> **EXERCISE**
Return each line exactly as written. Begin with the first line of the entries and end with the line that has "Computed backbone of".

> **Data entries**
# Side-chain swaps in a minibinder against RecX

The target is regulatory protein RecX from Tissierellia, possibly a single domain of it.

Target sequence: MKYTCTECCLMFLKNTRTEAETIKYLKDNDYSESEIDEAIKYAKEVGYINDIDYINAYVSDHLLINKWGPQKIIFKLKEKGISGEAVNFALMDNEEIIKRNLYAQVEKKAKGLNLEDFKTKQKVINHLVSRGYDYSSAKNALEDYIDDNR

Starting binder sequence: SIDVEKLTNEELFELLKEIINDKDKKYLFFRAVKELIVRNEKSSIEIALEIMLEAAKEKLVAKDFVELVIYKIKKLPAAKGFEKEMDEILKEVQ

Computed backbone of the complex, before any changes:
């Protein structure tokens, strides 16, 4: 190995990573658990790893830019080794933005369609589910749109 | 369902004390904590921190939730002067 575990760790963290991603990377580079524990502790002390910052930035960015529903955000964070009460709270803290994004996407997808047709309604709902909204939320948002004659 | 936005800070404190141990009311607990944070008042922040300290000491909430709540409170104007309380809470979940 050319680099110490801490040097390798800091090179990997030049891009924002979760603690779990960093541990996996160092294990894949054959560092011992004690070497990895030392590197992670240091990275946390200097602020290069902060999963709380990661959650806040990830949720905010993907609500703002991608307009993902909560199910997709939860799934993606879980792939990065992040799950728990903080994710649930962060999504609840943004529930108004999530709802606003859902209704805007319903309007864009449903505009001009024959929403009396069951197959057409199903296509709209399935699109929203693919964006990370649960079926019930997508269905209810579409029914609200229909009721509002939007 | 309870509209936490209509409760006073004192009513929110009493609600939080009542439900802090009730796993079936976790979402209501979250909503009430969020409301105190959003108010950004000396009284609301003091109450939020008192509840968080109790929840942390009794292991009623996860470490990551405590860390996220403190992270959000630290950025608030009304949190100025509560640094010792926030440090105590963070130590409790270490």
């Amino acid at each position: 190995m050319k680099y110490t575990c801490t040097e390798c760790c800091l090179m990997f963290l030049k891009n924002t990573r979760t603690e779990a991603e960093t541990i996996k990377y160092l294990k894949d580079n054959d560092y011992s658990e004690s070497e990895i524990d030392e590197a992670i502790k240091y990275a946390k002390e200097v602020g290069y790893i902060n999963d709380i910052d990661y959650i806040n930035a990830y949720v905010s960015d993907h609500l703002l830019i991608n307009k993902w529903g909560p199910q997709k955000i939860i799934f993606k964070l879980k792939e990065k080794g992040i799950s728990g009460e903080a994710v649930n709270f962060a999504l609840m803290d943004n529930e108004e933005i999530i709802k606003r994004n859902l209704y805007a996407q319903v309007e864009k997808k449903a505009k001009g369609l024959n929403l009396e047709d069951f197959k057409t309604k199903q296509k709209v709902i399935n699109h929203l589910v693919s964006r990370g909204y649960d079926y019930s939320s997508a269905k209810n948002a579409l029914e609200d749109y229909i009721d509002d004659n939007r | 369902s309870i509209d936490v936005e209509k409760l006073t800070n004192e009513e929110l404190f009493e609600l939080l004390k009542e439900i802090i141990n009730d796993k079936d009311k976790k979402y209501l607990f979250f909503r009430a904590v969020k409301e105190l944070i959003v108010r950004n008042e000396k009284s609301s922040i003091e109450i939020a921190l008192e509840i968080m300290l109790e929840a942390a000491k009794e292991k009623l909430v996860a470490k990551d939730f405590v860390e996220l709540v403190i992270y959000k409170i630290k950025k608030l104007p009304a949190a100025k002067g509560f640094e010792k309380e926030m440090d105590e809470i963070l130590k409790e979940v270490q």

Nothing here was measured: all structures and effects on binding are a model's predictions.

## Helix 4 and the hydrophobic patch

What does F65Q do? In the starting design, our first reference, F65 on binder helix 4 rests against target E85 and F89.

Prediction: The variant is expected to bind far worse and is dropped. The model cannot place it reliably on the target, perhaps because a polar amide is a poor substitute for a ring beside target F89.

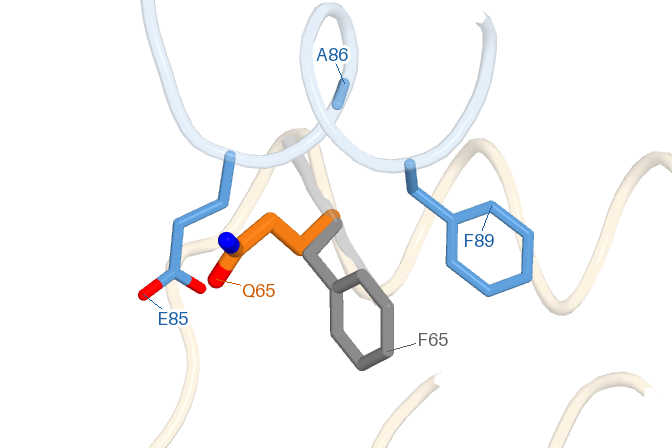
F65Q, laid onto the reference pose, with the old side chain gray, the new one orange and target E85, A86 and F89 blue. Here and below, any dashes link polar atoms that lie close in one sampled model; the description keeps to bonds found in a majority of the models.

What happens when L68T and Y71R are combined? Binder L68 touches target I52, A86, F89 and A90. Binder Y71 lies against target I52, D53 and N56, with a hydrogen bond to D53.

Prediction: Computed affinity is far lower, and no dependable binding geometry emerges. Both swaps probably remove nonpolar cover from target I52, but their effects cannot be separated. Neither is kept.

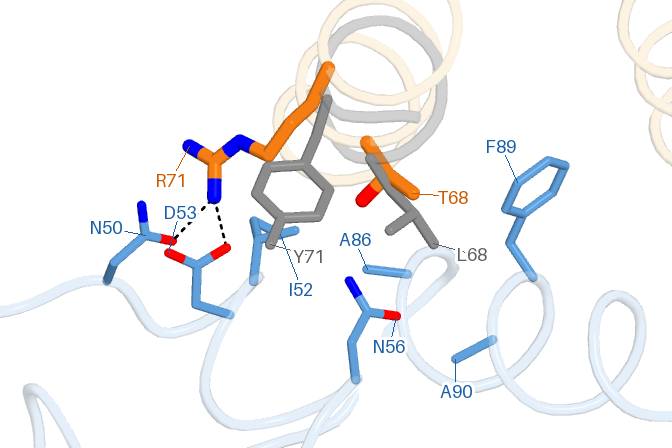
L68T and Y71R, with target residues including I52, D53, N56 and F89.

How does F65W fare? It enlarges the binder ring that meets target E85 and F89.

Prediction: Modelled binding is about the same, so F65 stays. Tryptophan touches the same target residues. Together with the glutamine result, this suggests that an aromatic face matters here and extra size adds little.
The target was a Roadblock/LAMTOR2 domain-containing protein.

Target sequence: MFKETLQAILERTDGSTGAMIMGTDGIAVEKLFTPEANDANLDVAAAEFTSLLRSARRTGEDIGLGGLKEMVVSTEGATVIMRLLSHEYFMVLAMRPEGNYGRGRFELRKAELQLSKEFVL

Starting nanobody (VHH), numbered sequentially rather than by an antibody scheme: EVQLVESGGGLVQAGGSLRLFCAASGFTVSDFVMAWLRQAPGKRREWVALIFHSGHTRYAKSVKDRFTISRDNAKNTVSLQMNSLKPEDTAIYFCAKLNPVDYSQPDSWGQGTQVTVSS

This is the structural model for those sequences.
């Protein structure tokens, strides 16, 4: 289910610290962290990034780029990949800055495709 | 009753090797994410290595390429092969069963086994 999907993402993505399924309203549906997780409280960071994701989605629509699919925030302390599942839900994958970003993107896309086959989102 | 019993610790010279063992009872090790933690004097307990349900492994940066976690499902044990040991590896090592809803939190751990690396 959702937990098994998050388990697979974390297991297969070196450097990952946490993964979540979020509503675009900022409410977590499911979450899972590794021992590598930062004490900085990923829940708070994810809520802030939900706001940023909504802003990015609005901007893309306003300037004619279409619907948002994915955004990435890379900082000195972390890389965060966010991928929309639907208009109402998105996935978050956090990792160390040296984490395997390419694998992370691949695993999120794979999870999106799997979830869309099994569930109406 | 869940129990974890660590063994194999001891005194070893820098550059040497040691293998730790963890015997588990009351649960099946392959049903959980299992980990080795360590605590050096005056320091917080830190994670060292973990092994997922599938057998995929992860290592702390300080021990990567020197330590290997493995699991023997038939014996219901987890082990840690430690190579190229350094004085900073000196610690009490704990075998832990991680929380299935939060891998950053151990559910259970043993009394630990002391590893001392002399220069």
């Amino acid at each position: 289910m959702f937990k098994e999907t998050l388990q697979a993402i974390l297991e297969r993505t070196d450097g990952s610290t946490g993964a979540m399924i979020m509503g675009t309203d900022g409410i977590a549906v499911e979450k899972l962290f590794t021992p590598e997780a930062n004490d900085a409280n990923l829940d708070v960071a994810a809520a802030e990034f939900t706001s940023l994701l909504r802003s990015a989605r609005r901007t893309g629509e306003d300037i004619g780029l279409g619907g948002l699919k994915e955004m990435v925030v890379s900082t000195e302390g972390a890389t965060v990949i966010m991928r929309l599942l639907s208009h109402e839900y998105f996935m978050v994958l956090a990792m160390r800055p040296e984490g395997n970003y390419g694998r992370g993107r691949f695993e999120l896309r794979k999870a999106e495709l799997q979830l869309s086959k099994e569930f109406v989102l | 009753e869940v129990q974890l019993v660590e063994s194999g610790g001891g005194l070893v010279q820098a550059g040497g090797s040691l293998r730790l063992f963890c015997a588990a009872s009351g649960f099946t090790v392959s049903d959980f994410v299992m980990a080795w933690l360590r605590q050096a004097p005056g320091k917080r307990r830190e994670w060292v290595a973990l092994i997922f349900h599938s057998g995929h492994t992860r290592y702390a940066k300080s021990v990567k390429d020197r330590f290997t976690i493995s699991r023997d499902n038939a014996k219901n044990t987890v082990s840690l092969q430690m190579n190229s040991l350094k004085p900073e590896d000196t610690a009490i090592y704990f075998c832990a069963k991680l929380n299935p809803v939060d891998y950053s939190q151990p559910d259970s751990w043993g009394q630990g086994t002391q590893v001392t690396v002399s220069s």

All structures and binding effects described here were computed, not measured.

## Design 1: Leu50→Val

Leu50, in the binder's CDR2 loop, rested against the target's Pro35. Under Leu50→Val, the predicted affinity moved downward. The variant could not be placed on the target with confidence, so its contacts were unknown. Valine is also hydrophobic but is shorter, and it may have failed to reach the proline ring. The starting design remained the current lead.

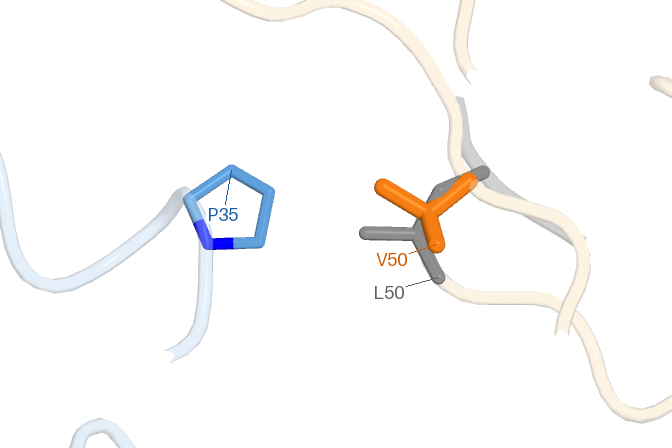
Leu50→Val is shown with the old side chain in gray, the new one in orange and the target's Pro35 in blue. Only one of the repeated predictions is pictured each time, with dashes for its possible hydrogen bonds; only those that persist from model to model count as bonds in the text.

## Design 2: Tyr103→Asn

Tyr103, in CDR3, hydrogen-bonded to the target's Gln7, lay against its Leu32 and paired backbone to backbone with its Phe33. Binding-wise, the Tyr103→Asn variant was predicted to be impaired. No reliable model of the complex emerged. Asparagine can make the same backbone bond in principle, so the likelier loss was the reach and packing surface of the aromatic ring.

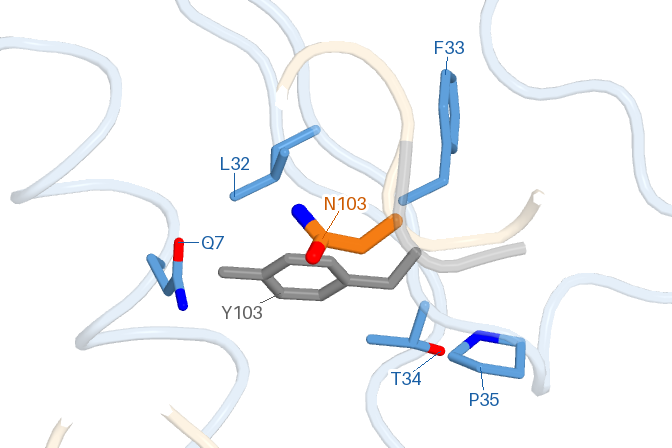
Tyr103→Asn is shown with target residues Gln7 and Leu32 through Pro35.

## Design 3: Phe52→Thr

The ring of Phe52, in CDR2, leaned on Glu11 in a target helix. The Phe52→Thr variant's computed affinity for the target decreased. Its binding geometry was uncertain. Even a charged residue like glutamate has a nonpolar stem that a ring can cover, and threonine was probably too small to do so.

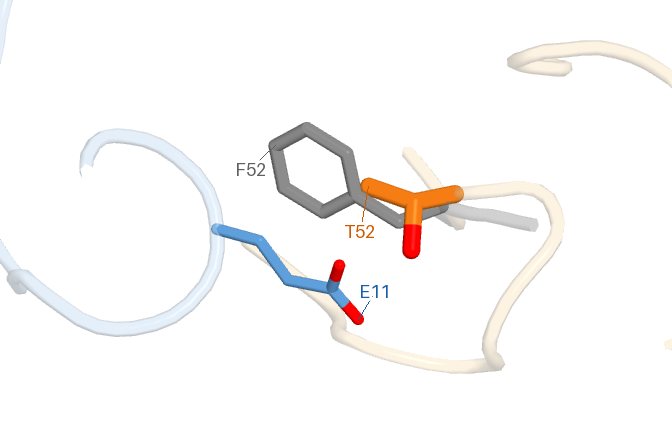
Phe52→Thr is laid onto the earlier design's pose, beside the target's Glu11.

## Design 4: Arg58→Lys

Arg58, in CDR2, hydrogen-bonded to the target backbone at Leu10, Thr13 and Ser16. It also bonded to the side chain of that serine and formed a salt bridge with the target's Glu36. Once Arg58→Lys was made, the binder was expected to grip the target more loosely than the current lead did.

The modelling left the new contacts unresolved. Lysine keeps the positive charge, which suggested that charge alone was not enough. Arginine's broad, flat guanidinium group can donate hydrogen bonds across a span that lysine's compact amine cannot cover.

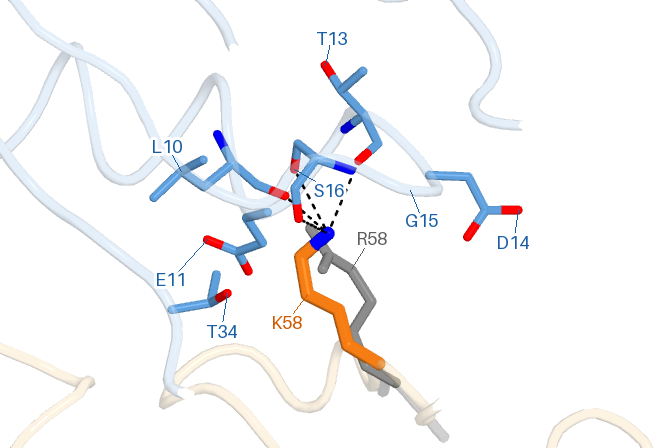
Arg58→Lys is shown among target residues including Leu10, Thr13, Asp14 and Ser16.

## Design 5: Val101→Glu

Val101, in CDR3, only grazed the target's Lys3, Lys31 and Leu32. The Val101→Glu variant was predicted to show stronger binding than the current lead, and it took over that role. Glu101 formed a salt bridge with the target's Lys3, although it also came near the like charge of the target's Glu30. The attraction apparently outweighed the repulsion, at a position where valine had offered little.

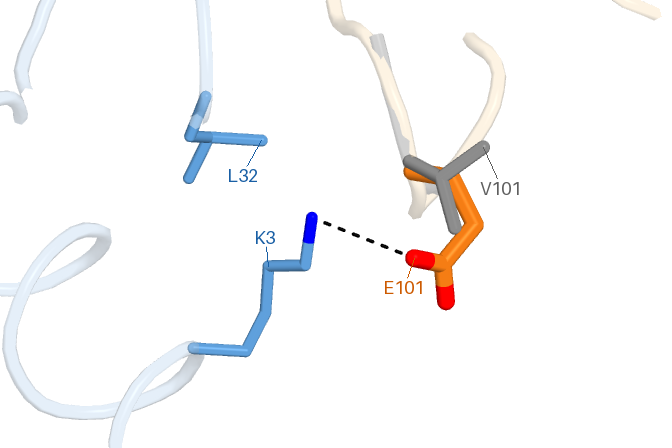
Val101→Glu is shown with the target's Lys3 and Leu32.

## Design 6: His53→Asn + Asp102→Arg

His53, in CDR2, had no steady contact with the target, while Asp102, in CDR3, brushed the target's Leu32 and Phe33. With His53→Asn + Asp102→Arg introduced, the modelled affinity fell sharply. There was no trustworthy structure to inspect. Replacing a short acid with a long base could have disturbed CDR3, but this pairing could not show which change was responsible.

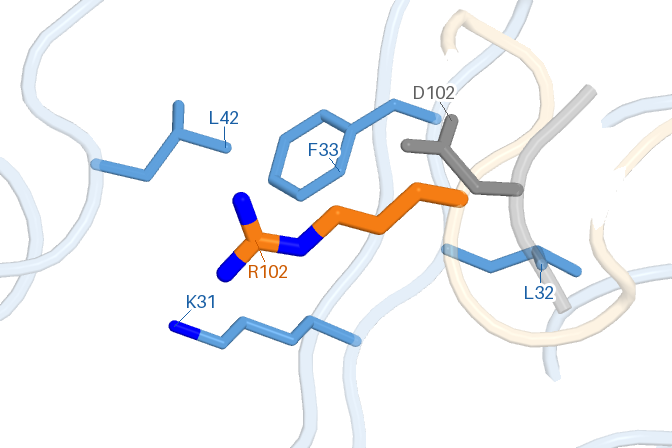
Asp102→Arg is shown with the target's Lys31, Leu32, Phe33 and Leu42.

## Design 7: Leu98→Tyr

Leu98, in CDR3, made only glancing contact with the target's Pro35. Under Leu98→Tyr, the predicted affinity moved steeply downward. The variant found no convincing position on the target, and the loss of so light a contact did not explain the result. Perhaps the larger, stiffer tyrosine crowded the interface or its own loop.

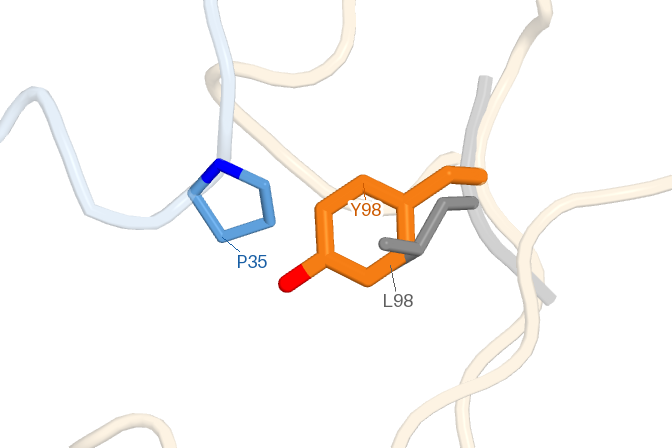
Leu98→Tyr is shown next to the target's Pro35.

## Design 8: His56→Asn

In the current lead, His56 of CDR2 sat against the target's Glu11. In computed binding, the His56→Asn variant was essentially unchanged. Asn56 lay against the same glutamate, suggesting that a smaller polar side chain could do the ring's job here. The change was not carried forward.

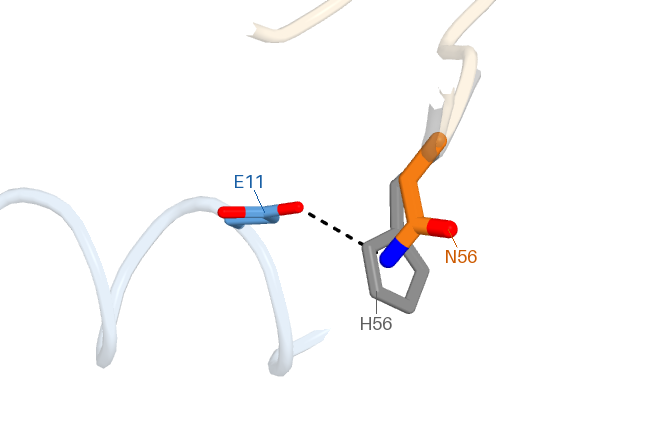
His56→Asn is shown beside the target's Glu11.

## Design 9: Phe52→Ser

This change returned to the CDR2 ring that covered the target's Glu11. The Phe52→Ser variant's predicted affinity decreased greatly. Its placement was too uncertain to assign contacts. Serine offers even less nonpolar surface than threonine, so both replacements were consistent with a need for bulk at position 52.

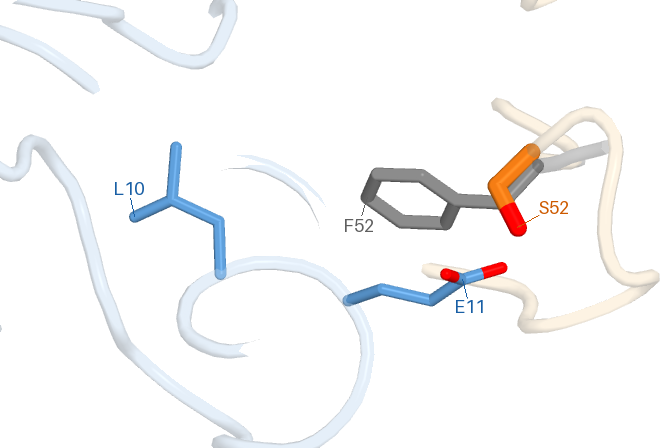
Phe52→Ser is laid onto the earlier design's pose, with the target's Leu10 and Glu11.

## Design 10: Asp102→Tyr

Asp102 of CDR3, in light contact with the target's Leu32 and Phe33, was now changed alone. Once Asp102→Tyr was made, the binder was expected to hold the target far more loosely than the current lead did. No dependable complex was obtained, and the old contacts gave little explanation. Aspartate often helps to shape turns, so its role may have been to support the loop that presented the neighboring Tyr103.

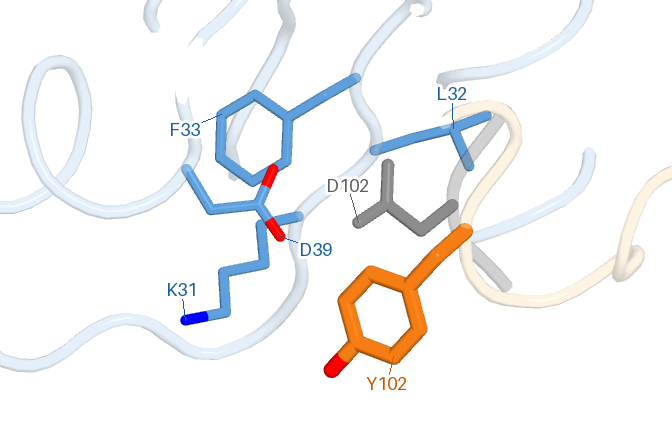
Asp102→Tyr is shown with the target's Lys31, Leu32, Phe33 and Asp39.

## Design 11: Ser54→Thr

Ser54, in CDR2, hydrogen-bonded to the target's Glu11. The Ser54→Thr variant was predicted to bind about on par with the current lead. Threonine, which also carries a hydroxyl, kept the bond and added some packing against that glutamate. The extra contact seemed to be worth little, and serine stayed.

> **FINISHED TASK**
# Side-chain swaps in a minibinder against RecX

The target is regulatory protein RecX from Tissierellia, possibly a single domain of it.

Target sequence: MKYTCTECCLMFLKNTRTEAETIKYLKDNDYSESEIDEAIKYAKEVGYINDIDYINAYVSDHLLINKWGPQKIIFKLKEKGISGEAVNFALMDNEEIIKRNLYAQVEKKAKGLNLEDFKTKQKVINHLVSRGYDYSSAKNALEDYIDDNR

Starting binder sequence: SIDVEKLTNEELFELLKEIINDKDKKYLFFRAVKELIVRNEKSSIEIALEIMLEAAKEKLVAKDFVELVIYKIKKLPAAKGFEKEMDEILKEVQ

Computed backbone of the complex, before any changes:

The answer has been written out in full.